=== Section Start ===

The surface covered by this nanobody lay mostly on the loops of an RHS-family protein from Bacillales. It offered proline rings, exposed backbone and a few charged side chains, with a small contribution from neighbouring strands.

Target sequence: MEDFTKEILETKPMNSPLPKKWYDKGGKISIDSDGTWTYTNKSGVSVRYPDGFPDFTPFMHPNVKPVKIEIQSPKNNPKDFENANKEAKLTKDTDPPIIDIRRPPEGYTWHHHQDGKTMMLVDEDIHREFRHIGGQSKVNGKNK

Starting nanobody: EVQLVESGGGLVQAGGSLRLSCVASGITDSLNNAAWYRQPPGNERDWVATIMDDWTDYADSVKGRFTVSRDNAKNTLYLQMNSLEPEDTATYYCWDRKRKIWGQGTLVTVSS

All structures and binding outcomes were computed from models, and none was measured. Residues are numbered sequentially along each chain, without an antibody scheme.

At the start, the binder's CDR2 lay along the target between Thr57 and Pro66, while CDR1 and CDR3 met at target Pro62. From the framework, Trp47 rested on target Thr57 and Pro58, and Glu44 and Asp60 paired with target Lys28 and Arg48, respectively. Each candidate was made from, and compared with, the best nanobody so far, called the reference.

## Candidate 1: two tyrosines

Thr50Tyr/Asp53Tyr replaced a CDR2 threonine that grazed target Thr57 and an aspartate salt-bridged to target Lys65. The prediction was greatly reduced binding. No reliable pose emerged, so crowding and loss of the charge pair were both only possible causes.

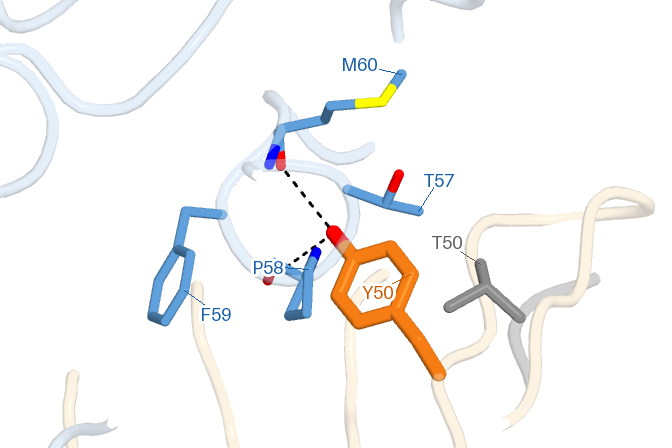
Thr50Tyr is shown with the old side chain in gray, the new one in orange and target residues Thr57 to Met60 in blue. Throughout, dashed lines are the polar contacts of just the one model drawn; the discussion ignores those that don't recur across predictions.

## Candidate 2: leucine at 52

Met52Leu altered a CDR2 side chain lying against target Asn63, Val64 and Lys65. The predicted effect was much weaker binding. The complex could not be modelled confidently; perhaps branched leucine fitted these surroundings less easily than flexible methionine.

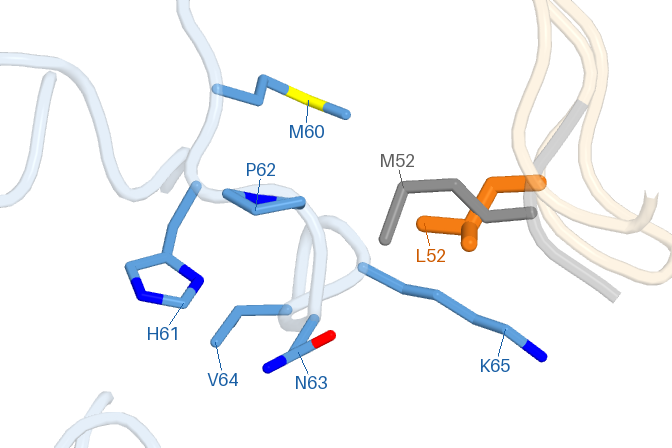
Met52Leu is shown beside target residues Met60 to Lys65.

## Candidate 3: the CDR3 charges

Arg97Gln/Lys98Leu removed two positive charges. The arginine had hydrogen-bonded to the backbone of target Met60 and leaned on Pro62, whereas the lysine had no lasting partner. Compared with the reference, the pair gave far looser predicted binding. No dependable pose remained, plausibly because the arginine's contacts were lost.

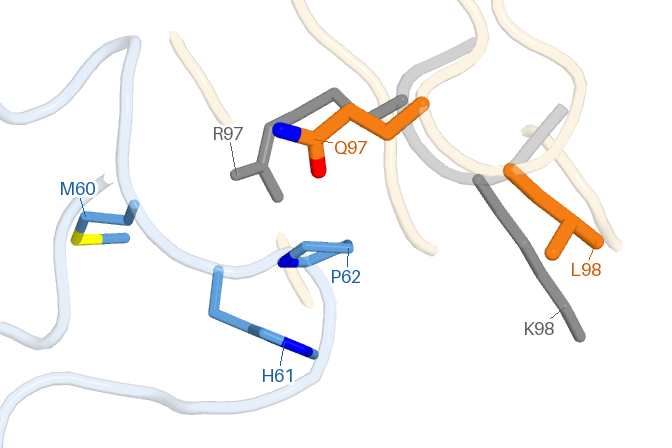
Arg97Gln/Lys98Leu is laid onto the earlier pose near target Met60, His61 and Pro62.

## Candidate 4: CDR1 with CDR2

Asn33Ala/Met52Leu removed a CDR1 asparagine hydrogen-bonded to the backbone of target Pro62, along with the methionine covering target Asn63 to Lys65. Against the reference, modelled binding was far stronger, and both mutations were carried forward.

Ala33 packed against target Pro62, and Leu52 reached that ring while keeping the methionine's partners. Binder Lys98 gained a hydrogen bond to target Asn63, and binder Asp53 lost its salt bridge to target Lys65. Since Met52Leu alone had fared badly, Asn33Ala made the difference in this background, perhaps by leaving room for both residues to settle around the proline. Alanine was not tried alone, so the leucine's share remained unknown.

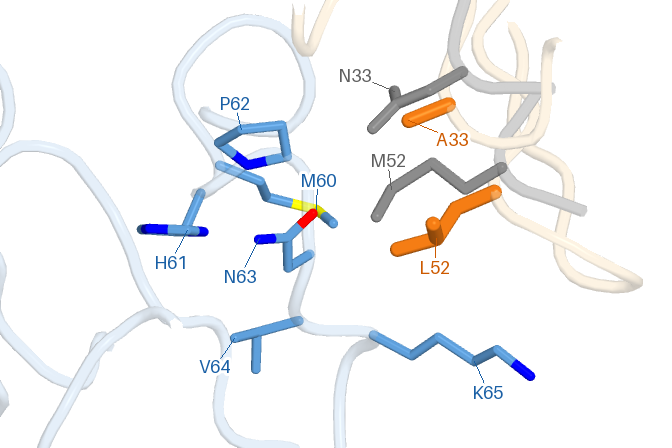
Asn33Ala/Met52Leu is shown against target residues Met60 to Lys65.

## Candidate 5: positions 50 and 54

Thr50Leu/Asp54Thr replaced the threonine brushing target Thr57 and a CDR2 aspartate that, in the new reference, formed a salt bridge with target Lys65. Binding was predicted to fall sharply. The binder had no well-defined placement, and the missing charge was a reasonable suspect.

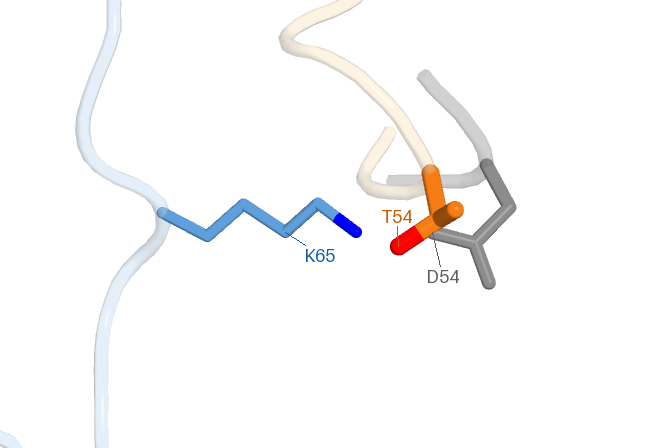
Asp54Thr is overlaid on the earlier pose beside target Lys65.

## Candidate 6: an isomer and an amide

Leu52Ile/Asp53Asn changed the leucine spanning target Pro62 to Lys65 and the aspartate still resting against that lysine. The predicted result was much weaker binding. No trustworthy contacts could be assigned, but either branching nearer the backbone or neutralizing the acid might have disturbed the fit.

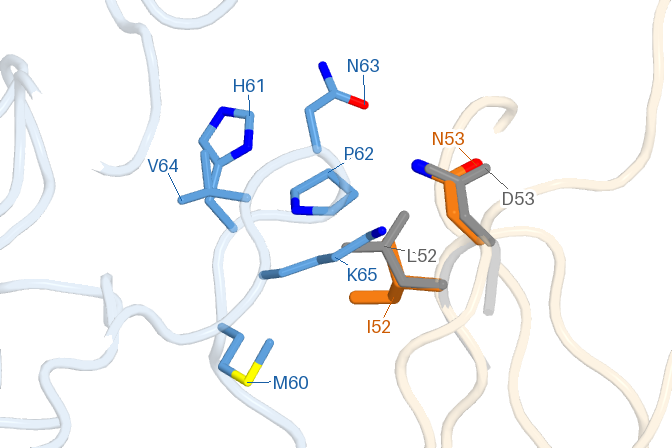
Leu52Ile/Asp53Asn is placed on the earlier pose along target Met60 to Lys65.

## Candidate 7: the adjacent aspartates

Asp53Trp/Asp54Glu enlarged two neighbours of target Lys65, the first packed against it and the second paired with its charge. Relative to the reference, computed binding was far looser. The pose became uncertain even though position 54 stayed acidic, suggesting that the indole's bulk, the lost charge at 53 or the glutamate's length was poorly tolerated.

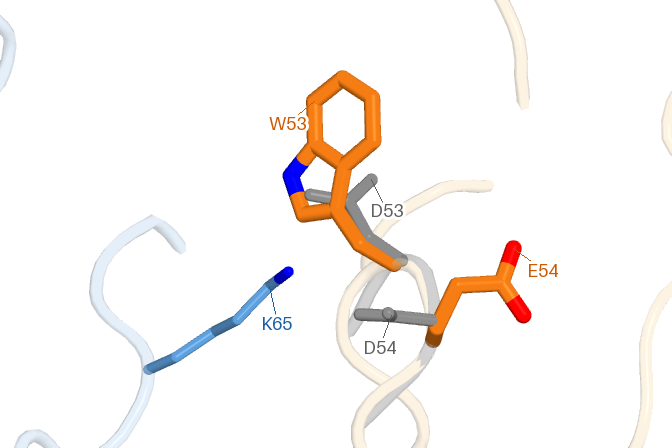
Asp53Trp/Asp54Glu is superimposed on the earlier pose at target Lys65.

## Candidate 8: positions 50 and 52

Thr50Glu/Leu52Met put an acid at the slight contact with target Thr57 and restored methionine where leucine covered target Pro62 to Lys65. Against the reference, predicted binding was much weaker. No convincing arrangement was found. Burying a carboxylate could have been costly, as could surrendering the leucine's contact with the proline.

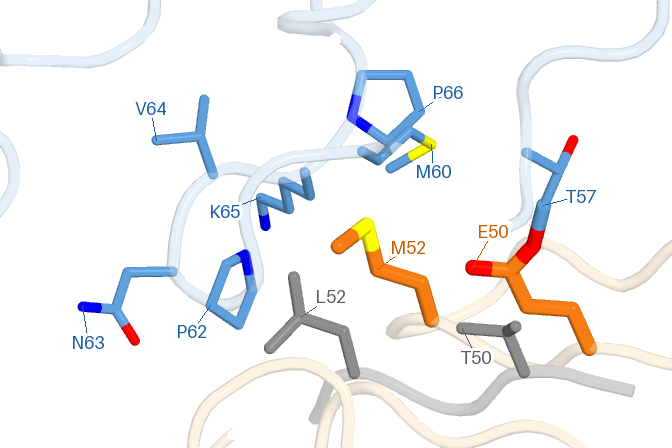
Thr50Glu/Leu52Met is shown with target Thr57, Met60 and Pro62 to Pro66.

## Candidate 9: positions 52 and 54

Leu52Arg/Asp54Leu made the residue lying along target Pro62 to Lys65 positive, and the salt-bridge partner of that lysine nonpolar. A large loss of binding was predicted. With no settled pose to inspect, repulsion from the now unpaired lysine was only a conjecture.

=== Section End ===

**TASK STATEMENT:**
What lines in the entries above hold "beside"? Copy every one.

**WORKED SOLUTION:**
Met52Leu is shown beside target residues Met60 to Lys65.
Asp54Thr is overlaid on the earlier pose beside target Lys65.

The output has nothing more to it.